Records contained in a dataset
⟨

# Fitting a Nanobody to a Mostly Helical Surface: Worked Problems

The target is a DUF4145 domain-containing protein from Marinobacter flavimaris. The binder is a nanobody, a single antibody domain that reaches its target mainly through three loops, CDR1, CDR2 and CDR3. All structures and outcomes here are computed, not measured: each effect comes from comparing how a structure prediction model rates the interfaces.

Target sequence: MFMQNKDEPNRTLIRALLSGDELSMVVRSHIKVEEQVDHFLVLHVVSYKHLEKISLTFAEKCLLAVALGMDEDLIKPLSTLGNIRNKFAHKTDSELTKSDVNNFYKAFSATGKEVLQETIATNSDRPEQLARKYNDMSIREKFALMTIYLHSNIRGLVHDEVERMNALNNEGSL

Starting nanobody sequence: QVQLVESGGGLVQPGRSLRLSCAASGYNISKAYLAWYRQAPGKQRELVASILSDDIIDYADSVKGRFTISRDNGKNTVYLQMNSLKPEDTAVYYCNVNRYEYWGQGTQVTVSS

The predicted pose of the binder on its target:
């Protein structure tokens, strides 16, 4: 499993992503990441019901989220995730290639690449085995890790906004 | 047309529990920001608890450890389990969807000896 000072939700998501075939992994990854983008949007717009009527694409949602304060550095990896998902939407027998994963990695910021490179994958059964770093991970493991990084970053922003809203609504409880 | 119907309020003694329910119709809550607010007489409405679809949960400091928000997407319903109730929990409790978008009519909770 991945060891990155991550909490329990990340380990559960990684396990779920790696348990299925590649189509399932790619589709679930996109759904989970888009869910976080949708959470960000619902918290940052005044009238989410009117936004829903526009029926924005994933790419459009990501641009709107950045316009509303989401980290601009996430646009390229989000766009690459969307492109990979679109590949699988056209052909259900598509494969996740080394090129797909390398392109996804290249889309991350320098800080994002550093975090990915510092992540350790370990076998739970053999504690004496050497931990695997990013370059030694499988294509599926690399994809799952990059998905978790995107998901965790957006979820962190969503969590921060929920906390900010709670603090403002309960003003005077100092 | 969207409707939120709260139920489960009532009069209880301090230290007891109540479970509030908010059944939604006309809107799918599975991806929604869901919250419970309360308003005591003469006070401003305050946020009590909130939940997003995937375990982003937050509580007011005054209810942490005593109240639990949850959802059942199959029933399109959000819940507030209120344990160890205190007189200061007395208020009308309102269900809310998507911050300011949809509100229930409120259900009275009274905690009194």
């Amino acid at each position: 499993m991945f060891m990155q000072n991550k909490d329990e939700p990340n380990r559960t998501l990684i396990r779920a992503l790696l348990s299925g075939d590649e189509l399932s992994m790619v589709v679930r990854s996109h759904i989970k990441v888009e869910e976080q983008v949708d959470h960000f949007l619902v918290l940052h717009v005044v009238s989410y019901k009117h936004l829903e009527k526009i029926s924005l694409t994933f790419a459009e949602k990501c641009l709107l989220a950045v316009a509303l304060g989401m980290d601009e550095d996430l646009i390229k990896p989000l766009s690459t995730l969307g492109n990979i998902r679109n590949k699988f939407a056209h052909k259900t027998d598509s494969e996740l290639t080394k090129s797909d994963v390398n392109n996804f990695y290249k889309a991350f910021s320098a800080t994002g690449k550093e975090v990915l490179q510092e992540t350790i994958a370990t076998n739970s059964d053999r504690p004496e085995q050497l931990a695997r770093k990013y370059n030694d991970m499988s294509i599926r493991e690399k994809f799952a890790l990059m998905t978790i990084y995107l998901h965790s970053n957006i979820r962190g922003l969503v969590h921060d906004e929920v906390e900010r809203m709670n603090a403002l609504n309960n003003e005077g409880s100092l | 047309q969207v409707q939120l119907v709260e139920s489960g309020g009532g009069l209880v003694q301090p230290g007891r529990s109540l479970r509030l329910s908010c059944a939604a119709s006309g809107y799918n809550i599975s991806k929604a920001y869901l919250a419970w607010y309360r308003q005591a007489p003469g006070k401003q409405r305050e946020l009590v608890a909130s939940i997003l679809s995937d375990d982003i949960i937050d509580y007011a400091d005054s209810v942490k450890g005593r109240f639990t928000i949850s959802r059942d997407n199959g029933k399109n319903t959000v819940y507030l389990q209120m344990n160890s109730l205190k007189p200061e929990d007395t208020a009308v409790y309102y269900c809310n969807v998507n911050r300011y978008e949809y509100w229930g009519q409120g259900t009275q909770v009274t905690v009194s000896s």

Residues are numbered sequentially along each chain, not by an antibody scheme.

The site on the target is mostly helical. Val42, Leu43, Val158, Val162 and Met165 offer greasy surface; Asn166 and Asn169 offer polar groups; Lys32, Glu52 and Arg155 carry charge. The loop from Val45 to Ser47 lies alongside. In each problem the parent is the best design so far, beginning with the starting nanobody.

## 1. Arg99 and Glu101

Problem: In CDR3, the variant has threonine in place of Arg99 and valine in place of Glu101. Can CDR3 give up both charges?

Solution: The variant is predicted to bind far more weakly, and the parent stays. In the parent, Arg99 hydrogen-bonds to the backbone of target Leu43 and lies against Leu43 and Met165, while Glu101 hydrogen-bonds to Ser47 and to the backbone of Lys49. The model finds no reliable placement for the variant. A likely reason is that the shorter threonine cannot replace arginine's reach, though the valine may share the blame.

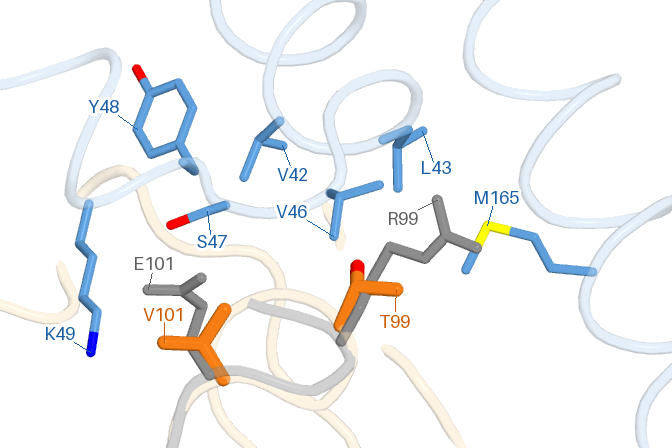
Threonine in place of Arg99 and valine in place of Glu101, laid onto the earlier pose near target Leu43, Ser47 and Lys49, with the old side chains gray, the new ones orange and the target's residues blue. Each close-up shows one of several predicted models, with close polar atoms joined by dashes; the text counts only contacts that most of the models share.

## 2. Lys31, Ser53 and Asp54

⟩
⟨

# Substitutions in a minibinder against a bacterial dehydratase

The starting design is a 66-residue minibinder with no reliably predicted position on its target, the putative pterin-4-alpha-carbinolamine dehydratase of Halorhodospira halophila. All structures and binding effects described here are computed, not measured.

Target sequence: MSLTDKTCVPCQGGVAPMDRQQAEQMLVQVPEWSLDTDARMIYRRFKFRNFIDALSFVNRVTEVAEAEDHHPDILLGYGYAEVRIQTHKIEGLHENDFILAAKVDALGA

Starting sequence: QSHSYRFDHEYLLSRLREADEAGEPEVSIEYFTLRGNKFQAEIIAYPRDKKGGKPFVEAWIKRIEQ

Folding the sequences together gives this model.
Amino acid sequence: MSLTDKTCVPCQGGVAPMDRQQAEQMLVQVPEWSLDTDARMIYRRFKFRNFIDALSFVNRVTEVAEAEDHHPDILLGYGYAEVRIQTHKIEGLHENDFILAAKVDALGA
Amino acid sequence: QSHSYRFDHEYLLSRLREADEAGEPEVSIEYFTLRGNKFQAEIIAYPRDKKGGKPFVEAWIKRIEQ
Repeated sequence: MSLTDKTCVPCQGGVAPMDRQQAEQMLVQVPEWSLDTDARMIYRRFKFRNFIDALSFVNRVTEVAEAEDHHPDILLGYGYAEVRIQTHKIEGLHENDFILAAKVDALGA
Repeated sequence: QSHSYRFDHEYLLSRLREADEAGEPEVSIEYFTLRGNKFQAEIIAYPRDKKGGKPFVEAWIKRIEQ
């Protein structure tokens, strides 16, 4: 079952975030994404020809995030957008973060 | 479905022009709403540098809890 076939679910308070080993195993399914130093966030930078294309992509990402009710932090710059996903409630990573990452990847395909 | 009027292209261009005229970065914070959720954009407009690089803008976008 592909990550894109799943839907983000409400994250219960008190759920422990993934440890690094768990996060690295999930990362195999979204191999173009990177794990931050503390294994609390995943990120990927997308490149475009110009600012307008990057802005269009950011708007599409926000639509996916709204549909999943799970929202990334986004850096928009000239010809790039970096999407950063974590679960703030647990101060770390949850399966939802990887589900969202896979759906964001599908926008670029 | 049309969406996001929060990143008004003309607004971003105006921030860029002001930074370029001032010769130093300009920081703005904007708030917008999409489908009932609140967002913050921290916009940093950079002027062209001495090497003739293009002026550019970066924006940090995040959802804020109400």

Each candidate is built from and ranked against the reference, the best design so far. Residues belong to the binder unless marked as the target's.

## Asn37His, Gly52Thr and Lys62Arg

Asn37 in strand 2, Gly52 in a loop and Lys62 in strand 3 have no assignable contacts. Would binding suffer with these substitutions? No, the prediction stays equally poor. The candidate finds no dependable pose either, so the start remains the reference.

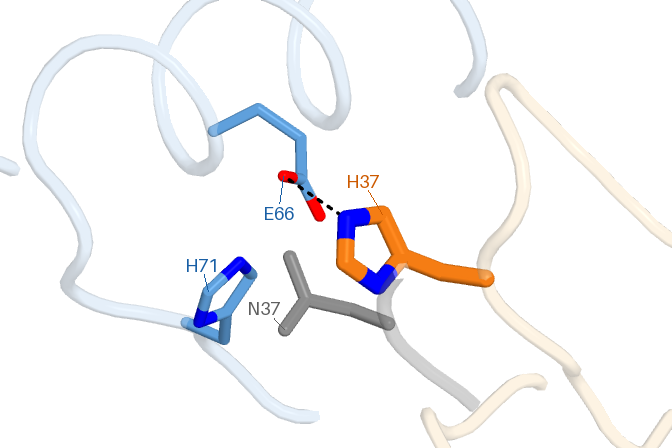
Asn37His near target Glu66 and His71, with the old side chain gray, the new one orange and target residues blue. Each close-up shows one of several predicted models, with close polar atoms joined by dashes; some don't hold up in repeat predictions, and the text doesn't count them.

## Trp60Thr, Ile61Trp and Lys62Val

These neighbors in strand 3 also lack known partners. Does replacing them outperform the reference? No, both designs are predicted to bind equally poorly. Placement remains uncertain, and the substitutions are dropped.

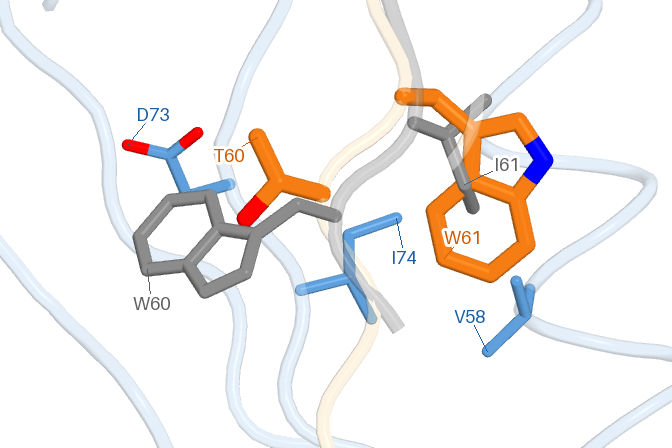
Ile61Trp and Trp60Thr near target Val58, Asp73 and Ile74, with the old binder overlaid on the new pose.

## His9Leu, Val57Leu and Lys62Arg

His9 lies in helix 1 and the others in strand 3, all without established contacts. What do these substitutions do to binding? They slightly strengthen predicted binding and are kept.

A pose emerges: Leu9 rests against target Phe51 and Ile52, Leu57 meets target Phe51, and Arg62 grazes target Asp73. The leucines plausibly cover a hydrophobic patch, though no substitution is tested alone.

⟩
⟨

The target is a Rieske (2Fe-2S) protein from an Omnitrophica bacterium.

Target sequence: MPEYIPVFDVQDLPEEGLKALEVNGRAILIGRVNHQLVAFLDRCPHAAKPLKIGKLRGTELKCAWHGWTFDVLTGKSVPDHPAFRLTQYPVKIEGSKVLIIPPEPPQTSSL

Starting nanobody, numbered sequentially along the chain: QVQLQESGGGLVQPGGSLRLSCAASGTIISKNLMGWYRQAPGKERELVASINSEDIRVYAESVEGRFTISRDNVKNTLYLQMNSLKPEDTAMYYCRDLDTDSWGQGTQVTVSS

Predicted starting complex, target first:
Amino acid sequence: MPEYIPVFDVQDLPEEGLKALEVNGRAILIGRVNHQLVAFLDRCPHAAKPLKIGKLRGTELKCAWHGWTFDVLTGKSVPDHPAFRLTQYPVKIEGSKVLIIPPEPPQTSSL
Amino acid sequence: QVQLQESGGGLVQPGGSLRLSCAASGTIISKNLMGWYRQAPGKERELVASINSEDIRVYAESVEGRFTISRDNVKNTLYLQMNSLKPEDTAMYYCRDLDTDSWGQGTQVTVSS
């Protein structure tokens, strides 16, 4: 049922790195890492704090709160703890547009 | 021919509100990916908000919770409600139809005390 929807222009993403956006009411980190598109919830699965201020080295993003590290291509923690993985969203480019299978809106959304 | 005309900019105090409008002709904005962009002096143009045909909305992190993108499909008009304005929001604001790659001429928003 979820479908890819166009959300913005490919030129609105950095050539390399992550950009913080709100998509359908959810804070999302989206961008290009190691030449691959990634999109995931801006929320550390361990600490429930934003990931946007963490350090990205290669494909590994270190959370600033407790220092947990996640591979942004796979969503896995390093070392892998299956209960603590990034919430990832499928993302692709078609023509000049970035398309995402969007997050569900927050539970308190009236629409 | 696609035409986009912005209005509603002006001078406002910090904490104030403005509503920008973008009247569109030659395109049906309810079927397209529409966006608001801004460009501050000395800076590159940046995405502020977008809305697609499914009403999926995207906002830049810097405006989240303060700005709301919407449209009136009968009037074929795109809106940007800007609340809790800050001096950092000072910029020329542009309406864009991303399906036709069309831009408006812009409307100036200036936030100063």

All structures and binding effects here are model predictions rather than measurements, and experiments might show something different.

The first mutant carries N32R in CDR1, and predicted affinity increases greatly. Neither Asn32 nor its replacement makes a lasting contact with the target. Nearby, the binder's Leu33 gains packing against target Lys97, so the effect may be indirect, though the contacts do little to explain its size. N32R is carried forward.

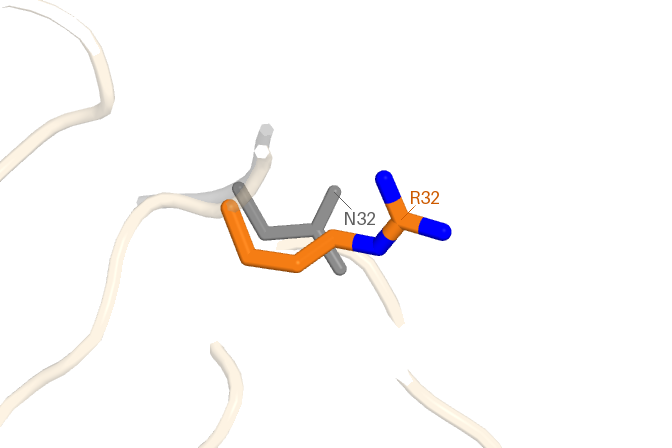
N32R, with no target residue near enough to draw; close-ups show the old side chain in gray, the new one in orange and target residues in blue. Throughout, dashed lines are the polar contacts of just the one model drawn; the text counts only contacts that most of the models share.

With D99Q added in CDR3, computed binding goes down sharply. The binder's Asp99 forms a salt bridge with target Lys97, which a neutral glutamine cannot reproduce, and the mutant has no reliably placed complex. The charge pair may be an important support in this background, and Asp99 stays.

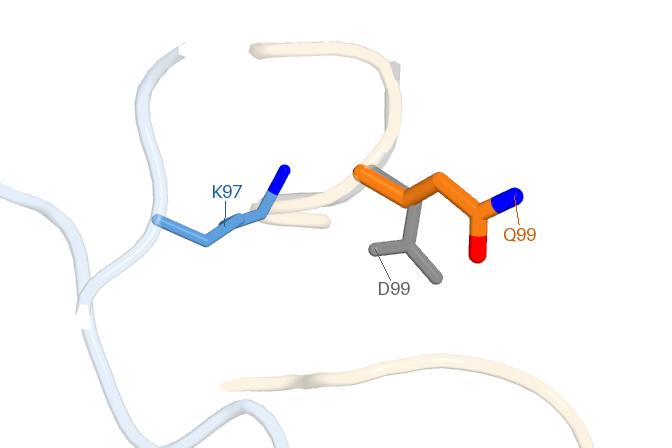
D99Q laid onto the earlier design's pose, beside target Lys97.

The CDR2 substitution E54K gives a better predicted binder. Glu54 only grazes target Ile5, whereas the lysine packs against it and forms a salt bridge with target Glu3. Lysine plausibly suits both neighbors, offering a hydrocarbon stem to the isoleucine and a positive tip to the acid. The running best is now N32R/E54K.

⟩

Task statement → Copy every line in the data above that has the string "predictions" in it.

Your response →
Asn37His near target Glu66 and His71, with the old side chain gray, the new one orange and target residues blue. Each close-up shows one of several predicted models, with close polar atoms joined by dashes; some don't hold up in repeat predictions, and the text doesn't count them.
All structures and binding effects here are model predictions rather than measurements, and experiments might show something different.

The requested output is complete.